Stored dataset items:
########################################

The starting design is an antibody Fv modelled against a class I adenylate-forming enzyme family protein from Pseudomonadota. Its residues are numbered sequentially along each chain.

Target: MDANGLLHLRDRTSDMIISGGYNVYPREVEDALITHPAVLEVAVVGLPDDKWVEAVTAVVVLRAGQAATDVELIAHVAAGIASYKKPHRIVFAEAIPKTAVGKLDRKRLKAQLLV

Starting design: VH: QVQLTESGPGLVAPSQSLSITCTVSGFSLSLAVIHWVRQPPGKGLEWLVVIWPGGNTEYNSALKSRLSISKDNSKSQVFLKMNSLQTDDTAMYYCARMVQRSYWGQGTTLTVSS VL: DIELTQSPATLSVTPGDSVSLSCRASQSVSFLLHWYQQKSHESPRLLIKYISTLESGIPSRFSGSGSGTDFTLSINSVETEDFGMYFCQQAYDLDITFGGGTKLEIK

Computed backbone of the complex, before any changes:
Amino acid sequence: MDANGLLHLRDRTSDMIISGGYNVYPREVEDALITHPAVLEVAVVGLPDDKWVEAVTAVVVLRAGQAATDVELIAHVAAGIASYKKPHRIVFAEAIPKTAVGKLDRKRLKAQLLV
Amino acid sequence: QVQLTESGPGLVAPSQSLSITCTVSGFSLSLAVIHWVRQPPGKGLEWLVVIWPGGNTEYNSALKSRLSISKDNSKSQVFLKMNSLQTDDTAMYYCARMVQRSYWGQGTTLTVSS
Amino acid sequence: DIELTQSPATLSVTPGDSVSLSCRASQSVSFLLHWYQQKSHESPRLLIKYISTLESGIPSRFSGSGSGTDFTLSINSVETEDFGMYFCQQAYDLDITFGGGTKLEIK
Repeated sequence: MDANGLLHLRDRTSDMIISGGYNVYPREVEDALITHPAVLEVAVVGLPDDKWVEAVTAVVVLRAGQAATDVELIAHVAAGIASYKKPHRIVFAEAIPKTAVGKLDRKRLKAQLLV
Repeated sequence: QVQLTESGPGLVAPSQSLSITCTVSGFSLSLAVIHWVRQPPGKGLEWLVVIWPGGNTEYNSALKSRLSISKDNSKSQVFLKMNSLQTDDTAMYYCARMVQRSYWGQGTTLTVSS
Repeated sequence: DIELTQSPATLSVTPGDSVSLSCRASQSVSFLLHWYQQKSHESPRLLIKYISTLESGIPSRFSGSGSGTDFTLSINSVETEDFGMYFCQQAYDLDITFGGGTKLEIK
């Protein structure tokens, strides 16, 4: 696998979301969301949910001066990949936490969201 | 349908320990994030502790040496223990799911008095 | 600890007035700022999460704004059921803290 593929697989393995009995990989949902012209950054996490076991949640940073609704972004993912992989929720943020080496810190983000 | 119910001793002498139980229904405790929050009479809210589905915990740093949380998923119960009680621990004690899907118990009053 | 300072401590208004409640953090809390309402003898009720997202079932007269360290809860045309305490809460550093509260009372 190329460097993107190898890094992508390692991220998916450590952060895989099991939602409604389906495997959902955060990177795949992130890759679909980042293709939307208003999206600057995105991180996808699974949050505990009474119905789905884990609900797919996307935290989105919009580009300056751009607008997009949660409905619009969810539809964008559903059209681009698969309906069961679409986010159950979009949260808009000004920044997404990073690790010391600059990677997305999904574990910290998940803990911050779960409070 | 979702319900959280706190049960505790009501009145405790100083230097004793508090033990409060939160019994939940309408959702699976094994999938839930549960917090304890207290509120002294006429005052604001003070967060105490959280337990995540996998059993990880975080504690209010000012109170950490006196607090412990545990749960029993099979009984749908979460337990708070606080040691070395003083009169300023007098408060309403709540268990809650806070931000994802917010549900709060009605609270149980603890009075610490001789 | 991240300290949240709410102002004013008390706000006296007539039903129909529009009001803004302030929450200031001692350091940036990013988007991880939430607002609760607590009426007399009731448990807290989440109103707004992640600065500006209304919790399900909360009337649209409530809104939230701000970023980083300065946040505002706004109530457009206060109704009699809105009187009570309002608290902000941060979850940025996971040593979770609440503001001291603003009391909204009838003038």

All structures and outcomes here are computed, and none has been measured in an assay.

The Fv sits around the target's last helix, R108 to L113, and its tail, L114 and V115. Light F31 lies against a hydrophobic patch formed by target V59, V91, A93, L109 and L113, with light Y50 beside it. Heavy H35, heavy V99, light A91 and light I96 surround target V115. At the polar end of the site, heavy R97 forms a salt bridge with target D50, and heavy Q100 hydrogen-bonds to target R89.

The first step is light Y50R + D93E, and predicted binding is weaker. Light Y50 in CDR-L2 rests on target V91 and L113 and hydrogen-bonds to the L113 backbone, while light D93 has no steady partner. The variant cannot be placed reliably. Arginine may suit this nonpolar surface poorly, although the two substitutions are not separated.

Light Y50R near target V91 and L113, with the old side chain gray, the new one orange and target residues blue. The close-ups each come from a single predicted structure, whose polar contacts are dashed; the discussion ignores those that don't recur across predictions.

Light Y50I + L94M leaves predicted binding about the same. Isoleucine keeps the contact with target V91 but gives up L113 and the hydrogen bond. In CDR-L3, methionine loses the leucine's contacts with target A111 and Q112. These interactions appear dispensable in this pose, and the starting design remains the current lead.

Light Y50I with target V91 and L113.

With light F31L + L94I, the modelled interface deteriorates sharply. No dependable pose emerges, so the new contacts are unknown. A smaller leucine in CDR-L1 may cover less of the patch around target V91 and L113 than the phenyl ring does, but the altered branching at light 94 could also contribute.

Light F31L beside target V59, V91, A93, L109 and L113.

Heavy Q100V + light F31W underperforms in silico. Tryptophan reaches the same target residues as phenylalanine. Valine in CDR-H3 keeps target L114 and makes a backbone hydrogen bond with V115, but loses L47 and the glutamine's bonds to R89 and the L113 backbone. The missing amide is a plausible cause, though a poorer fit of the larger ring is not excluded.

########################################

= BRIEF =
Which lines in the data above hold the word "hydrogen"? Return each of them.

= RESPONSE FOR THIS EXERCISE =
The Fv sits around the target's last helix, R108 to L113, and its tail, L114 and V115. Light F31 lies against a hydrophobic patch formed by target V59, V91, A93, L109 and L113, with light Y50 beside it. Heavy H35, heavy V99, light A91 and light I96 surround target V115. At the polar end of the site, heavy R97 forms a salt bridge with target D50, and heavy Q100 hydrogen-bonds to target R89.
The first step is light Y50R + D93E, and predicted binding is weaker. Light Y50 in CDR-L2 rests on target V91 and L113 and hydrogen-bonds to the L113 backbone, while light D93 has no steady partner. The variant cannot be placed reliably. Arginine may suit this nonpolar surface poorly, although the two substitutions are not separated.
Light Y50I + L94M leaves predicted binding about the same. Isoleucine keeps the contact with target V91 but gives up L113 and the hydrogen bond. In CDR-L3, methionine loses the leucine's contacts with target A111 and Q112. These interactions appear dispensable in this pose, and the starting design remains the current lead.
Heavy Q100V + light F31W underperforms in silico. Tryptophan reaches the same target residues as phenylalanine. Valine in CDR-H3 keeps target L114 and makes a backbone hydrogen bond with V115, but loses L47 and the glutamine's bonds to R89 and the L113 backbone. The missing amide is a plausible cause, though a poorer fit of the larger ring is not excluded.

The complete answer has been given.